Он проводил взглядом пленников, поднимавшихся по склону; они вскоре исчезли из виду. С горечью он прошептал:
«Hoc Passionis tempore, Piis adauge gratiam22… Господи! Не посылай им испытаний сверх меры! Они не выдержат новых мучений. До сих пор у них хватало терпения. Терпели всё — непосильные подати, тяжкий труд, нищенскую полуголодную жизнь. Так неужели Ты пошлешь им еще новые испытания?»
Старик-самурай поднес ко рту сосуд с водой и сделал несколько мелких глотков, запрокинув голову, как пьющая курица.
— Я не раз беседовал с разными падре, — сказал он совсем другим, даже каким-то заискивающим тоном. — Вы понимаете по-японски?
Легкое облачко ненадолго скрыло солнце, в лощине потемнело, среди травы громко застрекотали молчавшие до сих пор цикады.
— Мужичье — дураки. Но их жизнь или смерть, падре, целиком зависят от вас. — Родригес не очень понимал, куда клонит хитрый старик, но было понятно, что он старается заманить его в западню. — Простолюдины не способны думать своей головой. Толку от них все равно не добьешься. Но если вы скажете одно маленькое словечко…

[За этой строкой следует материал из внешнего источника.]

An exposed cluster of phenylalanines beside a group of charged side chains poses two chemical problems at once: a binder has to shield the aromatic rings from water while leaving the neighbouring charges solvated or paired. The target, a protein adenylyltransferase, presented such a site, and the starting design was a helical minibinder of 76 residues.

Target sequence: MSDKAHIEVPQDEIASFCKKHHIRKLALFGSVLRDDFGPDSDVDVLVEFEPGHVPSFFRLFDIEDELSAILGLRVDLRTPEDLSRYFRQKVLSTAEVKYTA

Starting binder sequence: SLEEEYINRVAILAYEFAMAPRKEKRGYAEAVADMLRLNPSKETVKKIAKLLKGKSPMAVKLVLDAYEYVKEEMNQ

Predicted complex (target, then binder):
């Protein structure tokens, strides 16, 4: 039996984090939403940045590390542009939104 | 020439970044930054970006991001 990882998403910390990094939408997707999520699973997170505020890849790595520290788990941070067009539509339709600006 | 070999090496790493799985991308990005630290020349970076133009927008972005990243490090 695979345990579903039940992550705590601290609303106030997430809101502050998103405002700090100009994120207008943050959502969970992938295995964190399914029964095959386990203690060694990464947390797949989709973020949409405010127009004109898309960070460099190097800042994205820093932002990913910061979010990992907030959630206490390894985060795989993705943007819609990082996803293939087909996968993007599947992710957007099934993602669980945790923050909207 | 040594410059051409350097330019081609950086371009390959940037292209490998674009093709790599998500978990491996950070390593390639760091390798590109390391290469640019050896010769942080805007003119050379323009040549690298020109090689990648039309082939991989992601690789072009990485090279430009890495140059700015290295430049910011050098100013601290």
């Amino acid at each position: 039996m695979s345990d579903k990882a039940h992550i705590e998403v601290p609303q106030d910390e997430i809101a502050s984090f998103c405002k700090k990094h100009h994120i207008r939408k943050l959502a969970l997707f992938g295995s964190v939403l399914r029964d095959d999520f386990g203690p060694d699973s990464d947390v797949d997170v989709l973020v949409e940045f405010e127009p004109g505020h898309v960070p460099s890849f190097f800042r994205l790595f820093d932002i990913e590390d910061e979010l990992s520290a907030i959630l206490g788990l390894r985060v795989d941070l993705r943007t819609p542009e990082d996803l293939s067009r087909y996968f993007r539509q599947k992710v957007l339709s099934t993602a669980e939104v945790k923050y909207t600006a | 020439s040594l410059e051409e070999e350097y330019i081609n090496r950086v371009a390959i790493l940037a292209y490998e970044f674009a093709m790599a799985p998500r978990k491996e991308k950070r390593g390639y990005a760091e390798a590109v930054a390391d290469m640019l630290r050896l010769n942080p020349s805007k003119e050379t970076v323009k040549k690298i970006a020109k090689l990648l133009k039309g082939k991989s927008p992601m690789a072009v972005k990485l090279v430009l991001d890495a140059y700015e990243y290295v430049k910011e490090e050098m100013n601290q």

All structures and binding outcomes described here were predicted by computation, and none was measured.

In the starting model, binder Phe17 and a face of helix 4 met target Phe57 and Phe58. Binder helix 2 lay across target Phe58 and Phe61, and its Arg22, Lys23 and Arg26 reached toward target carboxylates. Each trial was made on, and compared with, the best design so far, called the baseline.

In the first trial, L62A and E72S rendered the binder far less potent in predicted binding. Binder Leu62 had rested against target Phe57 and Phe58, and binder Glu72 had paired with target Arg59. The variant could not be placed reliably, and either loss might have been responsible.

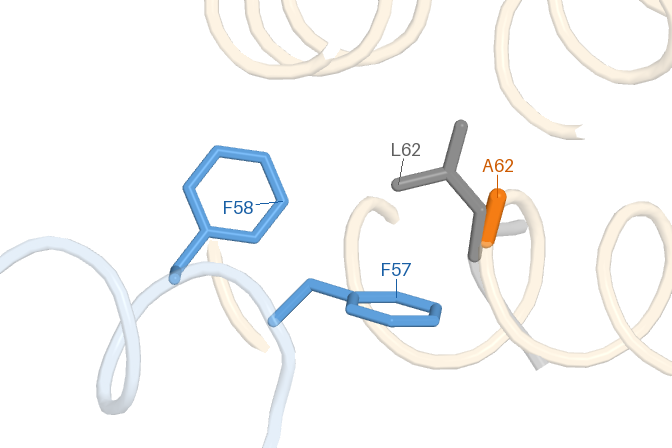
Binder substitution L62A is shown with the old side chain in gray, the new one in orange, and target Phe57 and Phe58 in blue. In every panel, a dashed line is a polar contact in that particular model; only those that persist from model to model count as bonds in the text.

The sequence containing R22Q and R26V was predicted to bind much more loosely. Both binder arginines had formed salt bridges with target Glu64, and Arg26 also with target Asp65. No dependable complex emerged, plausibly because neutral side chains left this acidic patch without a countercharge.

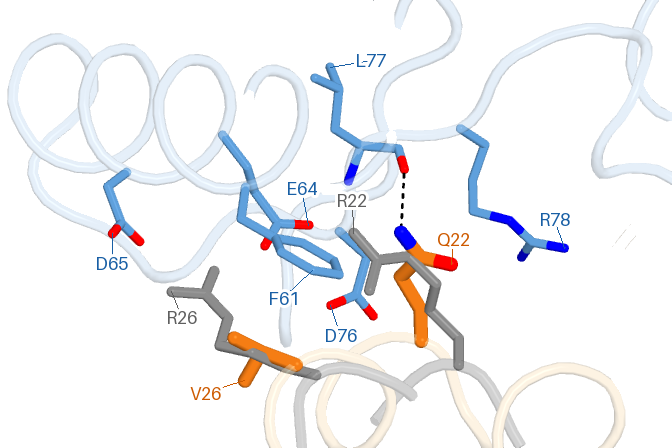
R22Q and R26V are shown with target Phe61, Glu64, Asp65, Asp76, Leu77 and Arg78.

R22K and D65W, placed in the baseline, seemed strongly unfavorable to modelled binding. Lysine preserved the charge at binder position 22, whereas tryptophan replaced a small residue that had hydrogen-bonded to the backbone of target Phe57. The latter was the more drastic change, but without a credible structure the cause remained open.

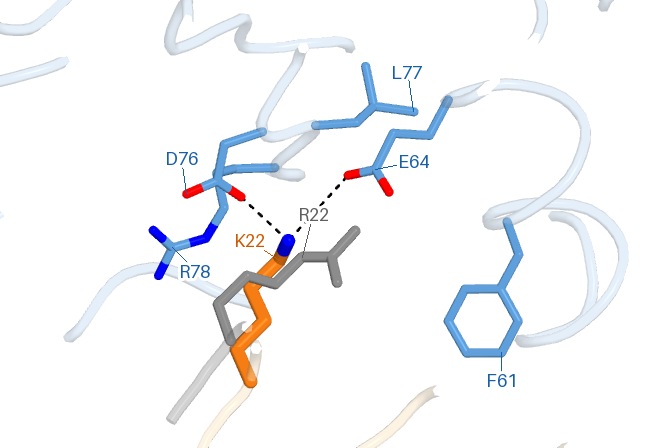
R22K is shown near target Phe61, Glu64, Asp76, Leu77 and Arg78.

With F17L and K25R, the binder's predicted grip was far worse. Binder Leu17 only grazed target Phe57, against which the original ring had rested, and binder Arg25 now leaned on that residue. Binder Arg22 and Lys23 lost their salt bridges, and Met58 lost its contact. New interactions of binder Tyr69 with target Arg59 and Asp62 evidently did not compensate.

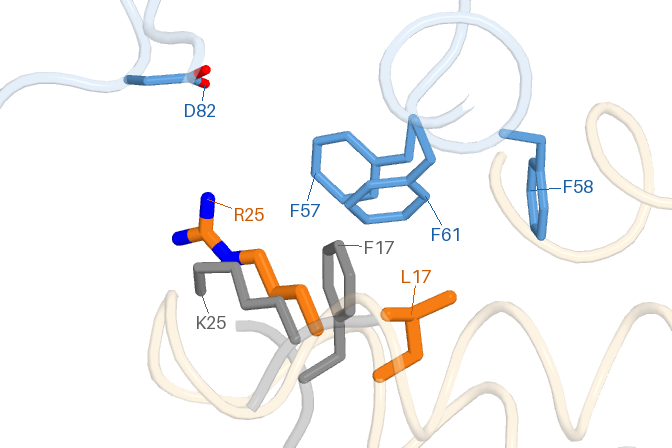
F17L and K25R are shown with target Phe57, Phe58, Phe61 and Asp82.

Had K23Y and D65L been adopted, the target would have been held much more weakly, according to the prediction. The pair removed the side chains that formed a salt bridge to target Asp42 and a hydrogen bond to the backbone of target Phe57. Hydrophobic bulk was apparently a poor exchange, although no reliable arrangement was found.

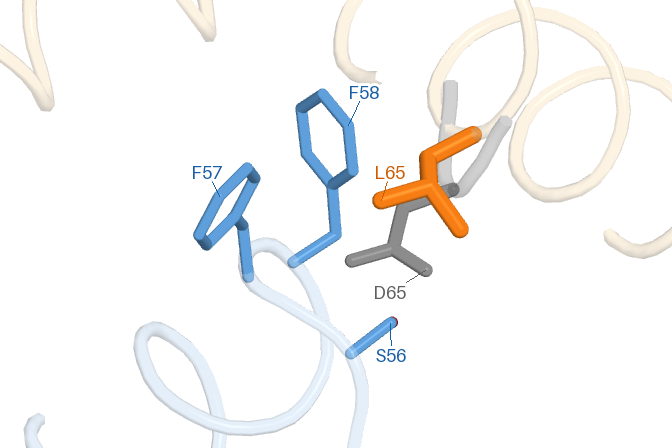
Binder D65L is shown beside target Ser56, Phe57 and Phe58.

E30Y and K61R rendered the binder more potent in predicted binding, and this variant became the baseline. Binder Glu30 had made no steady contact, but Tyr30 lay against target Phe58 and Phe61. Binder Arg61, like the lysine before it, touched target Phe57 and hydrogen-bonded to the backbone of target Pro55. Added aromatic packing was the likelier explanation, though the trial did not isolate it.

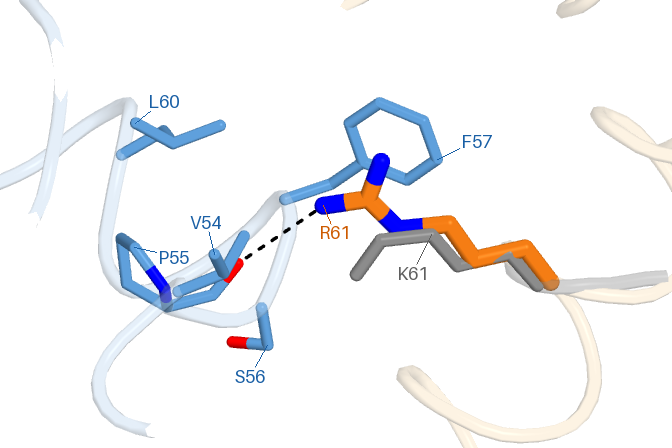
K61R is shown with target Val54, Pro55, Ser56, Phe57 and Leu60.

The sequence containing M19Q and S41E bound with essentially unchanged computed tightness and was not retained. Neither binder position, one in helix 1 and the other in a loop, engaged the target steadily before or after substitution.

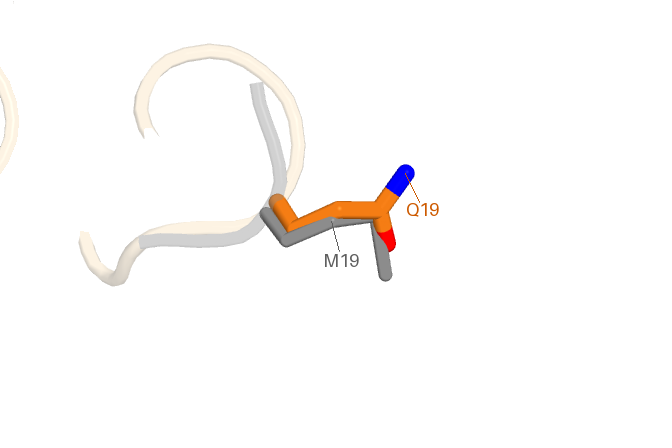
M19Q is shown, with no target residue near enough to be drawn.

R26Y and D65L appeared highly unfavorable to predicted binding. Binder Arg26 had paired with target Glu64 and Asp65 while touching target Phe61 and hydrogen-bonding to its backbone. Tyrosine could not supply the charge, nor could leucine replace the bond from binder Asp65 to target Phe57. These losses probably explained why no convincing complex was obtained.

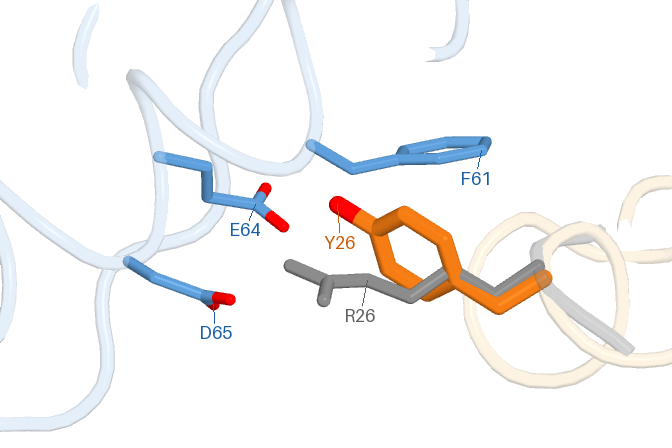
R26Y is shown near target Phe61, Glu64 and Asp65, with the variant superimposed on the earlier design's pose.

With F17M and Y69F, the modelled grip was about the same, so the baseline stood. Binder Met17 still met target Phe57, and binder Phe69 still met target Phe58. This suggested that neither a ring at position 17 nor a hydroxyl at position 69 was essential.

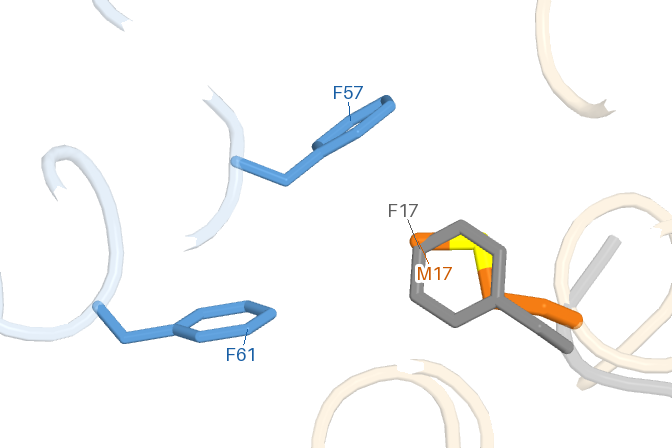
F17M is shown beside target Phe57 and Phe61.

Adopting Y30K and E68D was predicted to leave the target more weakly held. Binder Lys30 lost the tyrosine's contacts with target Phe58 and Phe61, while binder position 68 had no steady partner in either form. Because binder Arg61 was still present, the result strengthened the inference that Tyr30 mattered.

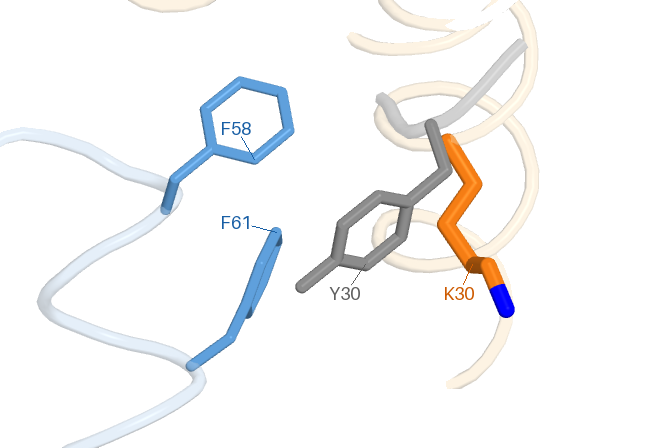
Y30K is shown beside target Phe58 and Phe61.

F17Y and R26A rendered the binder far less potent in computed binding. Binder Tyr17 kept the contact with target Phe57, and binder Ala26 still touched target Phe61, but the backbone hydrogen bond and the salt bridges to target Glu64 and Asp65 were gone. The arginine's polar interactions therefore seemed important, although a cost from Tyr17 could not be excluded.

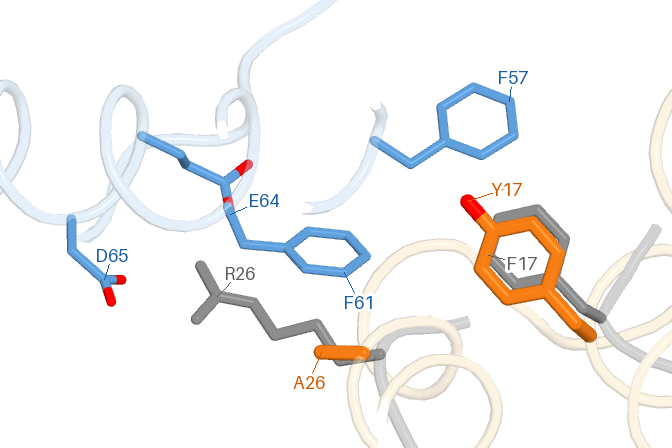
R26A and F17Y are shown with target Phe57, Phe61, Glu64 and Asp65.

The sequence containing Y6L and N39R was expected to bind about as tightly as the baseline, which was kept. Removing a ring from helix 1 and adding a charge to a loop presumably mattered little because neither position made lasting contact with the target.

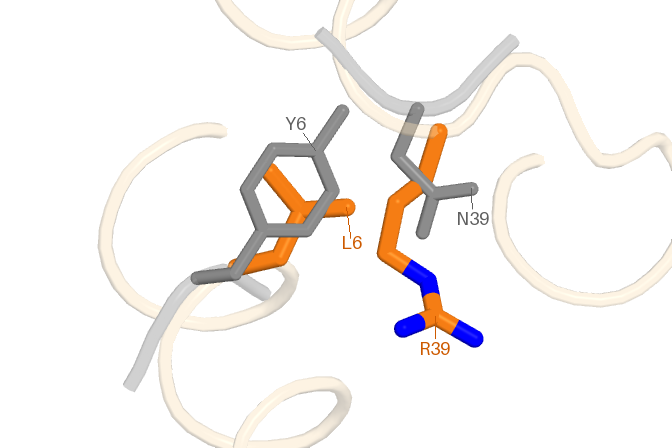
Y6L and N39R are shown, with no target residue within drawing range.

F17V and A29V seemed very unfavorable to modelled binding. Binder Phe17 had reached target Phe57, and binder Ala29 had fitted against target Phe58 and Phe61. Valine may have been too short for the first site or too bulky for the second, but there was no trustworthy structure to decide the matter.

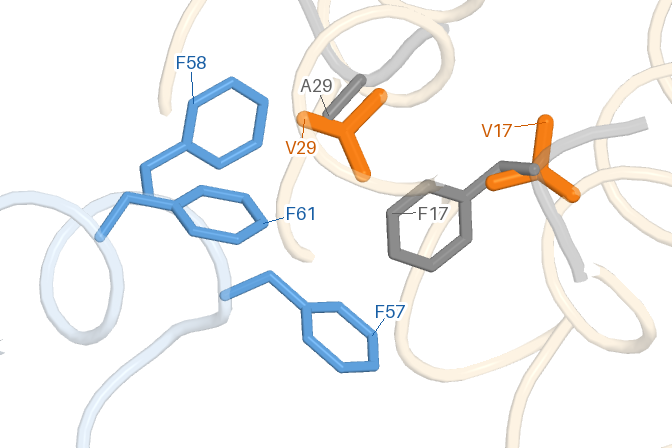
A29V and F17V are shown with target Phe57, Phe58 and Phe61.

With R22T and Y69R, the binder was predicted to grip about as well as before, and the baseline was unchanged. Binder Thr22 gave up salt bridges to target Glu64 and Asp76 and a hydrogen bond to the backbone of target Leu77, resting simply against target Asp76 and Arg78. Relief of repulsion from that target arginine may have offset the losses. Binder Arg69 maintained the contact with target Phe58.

— Какое словечко? Что я должен сказать?
— «Отрекаюсь»… — Старик с треском захлопнул веер и усмехнулся. — «Отрекаюсь», вот что…
— А если я откажусь? — со спокойной улыбкой сказал священник. — Тогда вы меня убьете?
— О нет, нет! — Самурай грустно вздохнул. — Ни за что! Тогда эти олухи стали бы упорствовать еще больше. Мы уже допускали подобные ошибки — и в Нагасаки, и в Омуре. Христиане — народ упрямый.
Старик тяжело вздохнул, но было понятно, что все это — сплошное притворство. Родригес испытывал даже своеобразное удовольствие, поддразнивая эту маленькую обезьяну.
— Как истинный падре, вы должны проявить милосердие к этим крестьянам,..
Родригес невольно улыбнулся. Какая наивная, детская логика! Неужели он надеется этим чего-то добиться?.. Увы, Родригес совсем не учел, что его собеседник столь же по-детски впадает в ярость, потерпев поражение в споре.